Saturday, September 3, 2011

St. John's Revelations Do Not Mention KOAs or S'mores

Earlier this year, we bought a folding camp trailer. It looks like this:

Not our trailer, but a stock image of one like it

As soon as we got it home, we set it up to show our kids. They loved it and got very excited about camping. Then Caleb, who was three years old at the time, said (and this is an exact quote), “We can hide in there when Jesus pops out of the cloud!” I won’t even try to list everything that’s wrong with this plan. I just want the record to show that we’ve always tried to teach our kids correct gospel doctrine. We’ll keep working with Caleb. This is the same kid who once described Jesus as “the most powerful superhero ever.” I guess he’s right in a way.

Here’s the whole gang camping last year with a tent, which provided much less protection from End of Days calamities and divine judgment.




This is Caleb dressed in a superhero disguise of his own design. He loves to be super and has defeated countless imaginary evil geniuses. 

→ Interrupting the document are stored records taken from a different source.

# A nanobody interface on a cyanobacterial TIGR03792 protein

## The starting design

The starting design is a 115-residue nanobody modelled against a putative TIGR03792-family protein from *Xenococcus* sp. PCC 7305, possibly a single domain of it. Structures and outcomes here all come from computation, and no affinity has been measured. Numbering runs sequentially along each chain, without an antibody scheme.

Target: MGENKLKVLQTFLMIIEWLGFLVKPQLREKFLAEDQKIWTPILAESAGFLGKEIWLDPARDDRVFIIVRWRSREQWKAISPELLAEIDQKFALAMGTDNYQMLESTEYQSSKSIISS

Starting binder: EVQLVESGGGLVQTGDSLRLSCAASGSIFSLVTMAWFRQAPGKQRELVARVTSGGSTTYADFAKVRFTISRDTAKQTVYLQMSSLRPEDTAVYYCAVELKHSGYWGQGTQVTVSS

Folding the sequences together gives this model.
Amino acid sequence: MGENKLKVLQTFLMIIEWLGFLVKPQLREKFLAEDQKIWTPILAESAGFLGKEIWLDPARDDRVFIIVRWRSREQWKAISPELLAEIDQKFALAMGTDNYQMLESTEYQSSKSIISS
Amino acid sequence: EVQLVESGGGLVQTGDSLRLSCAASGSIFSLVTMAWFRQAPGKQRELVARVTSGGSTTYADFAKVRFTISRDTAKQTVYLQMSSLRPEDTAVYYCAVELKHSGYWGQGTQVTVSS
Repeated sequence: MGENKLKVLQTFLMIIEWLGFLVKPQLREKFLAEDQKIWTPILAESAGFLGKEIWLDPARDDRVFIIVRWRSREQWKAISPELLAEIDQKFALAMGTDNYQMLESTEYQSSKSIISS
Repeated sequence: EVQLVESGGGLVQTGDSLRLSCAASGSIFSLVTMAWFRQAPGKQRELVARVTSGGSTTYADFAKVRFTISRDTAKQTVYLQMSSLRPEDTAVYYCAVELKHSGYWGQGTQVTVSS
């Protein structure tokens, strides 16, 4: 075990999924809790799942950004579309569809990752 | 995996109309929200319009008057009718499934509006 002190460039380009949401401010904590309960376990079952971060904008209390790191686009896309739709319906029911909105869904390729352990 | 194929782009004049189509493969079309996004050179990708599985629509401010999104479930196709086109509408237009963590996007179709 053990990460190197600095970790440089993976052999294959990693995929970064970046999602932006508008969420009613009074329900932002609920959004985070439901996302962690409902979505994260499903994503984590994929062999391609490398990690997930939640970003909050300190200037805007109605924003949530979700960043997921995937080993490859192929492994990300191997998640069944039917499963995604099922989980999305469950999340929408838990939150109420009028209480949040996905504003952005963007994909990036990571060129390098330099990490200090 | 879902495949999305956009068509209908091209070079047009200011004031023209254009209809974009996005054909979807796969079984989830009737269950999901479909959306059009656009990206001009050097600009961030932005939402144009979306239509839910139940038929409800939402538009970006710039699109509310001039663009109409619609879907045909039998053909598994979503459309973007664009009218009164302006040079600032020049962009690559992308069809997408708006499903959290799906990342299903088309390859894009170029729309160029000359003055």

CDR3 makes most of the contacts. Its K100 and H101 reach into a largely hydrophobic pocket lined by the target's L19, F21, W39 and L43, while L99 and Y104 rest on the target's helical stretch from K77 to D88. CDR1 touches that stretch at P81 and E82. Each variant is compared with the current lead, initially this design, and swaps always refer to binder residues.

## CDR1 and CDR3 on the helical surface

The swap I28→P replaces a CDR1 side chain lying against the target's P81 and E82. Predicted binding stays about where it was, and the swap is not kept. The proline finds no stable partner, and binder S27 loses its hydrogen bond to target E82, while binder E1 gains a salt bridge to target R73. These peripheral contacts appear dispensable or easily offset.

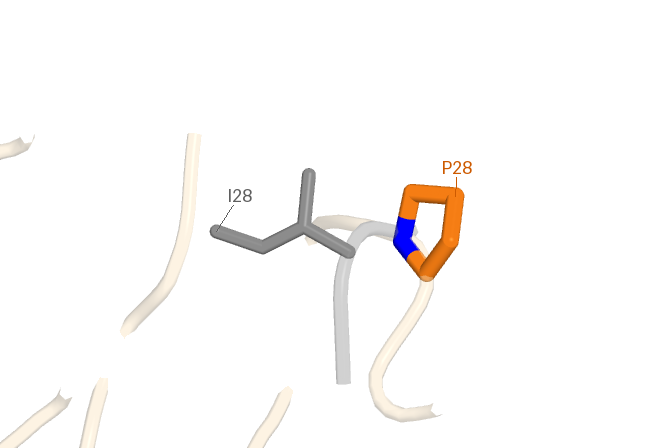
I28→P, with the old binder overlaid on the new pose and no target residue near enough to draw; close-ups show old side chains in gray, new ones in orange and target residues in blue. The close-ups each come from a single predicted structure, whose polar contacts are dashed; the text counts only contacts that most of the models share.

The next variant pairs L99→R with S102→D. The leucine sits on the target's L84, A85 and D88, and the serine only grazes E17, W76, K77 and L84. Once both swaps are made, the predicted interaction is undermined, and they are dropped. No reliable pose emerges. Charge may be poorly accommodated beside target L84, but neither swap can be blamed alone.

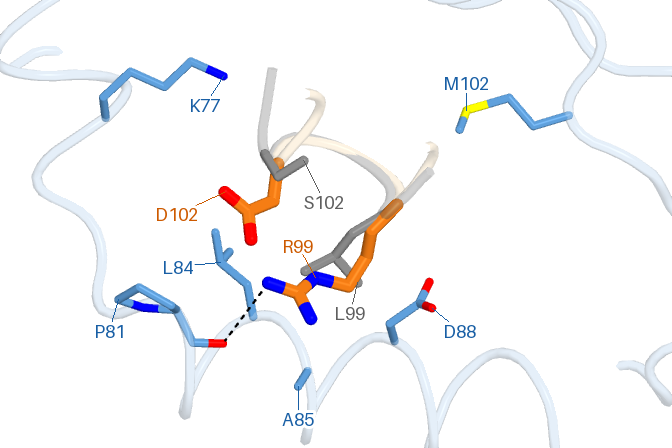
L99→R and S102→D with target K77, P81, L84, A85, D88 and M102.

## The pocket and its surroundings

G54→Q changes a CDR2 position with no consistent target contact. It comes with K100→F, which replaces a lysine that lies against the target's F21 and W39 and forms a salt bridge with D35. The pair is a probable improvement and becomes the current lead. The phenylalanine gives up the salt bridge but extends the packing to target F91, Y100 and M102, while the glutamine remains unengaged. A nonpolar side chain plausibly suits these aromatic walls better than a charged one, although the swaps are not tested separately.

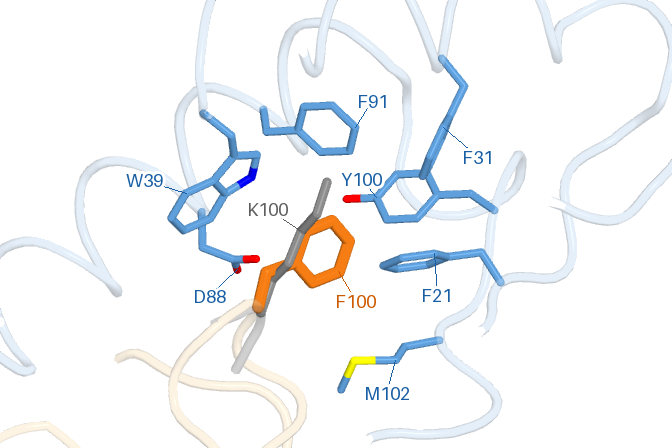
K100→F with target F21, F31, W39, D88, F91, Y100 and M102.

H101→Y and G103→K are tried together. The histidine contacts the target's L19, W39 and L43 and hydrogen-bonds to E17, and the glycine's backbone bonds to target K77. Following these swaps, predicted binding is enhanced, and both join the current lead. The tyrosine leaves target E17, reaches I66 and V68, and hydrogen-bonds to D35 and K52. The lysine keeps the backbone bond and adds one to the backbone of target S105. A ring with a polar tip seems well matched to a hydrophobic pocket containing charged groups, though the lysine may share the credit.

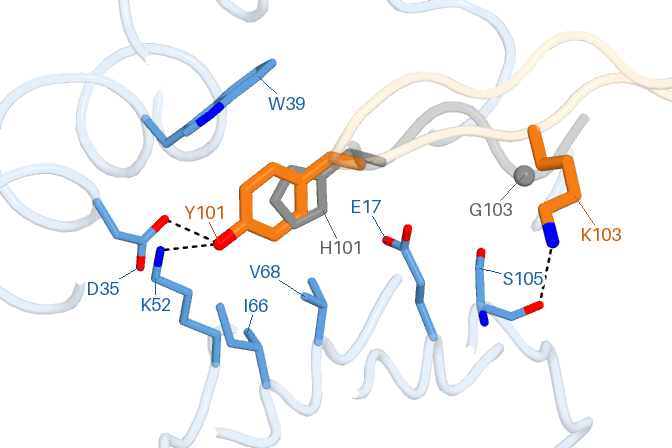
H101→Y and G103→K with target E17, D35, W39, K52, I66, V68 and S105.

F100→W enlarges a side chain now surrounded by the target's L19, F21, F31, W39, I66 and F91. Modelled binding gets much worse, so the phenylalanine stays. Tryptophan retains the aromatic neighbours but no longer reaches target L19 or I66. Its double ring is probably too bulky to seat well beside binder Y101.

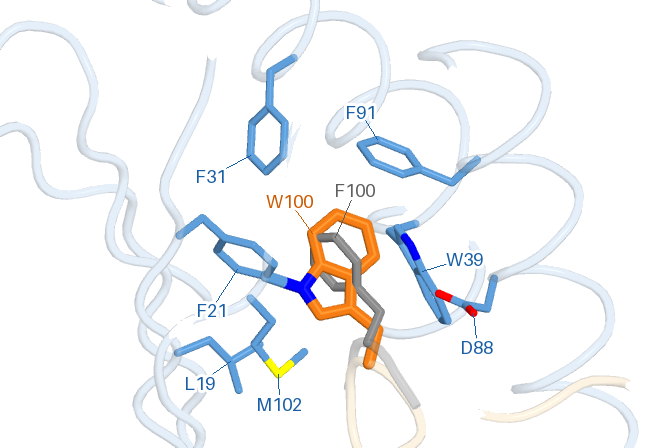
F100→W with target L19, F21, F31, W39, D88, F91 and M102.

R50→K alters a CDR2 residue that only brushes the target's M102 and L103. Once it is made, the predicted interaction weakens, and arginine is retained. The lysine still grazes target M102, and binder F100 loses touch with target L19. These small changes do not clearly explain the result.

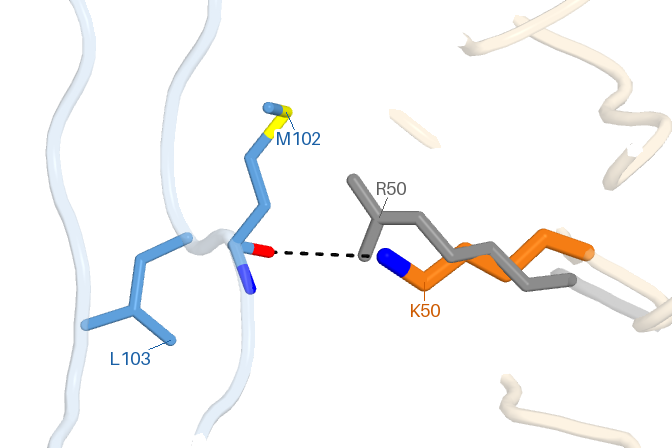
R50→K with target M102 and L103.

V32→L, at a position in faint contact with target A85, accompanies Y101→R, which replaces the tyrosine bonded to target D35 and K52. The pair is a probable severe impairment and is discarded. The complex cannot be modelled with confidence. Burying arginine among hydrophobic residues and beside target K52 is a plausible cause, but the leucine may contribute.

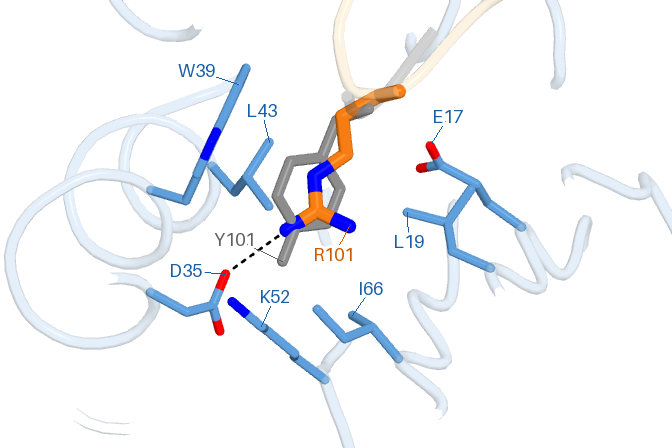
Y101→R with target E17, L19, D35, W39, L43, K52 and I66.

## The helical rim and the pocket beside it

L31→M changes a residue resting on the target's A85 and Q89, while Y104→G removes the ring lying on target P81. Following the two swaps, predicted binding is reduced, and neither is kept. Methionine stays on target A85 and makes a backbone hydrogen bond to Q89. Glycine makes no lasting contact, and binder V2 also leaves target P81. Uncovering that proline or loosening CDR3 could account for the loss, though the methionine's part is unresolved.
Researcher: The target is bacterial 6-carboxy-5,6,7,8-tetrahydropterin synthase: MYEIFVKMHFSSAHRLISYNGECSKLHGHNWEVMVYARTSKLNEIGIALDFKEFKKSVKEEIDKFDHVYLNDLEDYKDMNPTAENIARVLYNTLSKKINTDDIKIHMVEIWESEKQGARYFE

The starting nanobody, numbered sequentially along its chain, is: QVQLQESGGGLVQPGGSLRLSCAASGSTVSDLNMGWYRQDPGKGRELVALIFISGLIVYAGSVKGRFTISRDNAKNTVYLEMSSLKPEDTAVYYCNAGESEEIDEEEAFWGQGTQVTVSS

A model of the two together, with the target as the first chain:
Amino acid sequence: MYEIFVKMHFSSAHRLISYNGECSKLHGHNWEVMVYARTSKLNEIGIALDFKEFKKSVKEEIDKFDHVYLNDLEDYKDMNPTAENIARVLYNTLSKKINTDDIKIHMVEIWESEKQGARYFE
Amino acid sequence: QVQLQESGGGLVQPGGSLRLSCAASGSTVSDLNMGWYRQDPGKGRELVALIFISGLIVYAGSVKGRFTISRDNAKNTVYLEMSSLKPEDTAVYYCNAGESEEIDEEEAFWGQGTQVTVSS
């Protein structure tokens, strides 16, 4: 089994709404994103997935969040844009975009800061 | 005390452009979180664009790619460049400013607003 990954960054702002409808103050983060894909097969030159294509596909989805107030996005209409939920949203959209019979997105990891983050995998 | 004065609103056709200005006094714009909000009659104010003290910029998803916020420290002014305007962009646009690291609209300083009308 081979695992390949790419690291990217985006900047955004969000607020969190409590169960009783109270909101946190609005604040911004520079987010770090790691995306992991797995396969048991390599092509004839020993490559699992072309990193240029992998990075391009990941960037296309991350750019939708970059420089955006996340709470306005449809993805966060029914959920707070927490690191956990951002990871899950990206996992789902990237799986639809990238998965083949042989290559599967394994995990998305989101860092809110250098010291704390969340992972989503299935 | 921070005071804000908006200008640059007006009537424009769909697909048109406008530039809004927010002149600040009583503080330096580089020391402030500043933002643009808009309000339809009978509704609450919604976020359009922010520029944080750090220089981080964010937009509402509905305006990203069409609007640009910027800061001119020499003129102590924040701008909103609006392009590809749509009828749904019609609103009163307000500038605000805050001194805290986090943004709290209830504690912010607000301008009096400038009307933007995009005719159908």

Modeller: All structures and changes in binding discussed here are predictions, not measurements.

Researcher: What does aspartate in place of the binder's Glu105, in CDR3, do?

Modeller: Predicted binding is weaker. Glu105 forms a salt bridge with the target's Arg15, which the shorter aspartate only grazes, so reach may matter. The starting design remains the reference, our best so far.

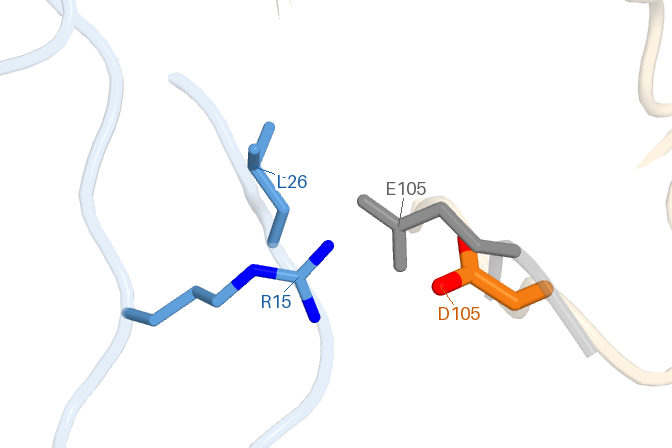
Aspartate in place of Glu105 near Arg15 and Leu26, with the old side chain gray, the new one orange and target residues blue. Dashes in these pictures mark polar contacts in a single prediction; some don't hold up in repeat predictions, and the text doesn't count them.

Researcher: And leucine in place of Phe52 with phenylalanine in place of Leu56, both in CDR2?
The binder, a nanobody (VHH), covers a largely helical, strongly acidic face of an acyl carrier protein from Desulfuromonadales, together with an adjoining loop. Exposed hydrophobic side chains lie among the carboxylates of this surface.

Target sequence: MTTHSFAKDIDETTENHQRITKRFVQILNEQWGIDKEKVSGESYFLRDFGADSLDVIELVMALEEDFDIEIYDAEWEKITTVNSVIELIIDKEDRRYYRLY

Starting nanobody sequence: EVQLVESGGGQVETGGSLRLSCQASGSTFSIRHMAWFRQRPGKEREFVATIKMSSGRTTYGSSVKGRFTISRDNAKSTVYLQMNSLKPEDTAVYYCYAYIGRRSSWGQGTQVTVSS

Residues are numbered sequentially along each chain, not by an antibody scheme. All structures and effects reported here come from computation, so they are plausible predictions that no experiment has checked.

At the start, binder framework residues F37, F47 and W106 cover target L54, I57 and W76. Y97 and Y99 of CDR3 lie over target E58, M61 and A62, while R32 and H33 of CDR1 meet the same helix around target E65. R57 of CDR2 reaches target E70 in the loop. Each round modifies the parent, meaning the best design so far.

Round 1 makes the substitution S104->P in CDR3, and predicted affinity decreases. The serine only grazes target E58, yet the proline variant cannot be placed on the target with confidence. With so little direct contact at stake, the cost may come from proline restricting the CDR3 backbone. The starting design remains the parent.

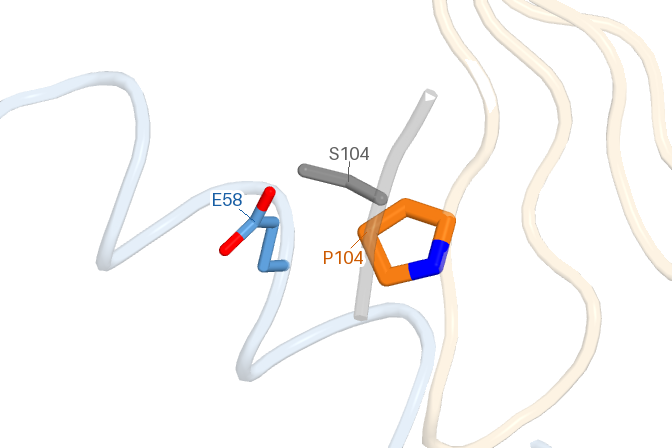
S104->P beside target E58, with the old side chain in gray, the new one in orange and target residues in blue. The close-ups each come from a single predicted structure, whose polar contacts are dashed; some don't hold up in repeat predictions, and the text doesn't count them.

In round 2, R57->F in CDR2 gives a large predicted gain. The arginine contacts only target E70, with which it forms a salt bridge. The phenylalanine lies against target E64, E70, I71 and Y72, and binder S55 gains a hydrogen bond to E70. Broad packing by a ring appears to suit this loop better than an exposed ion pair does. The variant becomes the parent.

We've been talking about what will happen when he starts kindergarten next year. Celeste already has a monologue prepared for his teacher, and it starts with, "You're going to hear a lot of things..."

5 comments:

  1. Sounds familiar, except my mom didn't have a speech prepared. Instead, my kindergarten teacher pulled my mom aside the first day and said, "Mrs. Linder - we need to talk . . ."

    ReplyDelete
  2. She got the "We need to talk" talk after the first day of kindergarten? Nicely done! Do you remember what you said/did?

    ReplyDelete
  3. Apparently at that time in California, buildings were designed with poles supporting the ceiling. As an avid climber even way back then, I apparently scaled one of those poles, and proceeded to taunt the teacher for quite awhile - much to the delight of my classmates. Also, I believe there was an incident with a pound or so of paste (I remember it's minty taste to this day)

    ReplyDelete
  4. (that - and many other incidents - led to me being put on this experimental drug they were testing. Ritalin. Explains a lot, doesn't it?)

    ReplyDelete
  5. Wayne, about the paste--so you were THAT kid, eh?
    About the Ritalin--yes, that makes sense.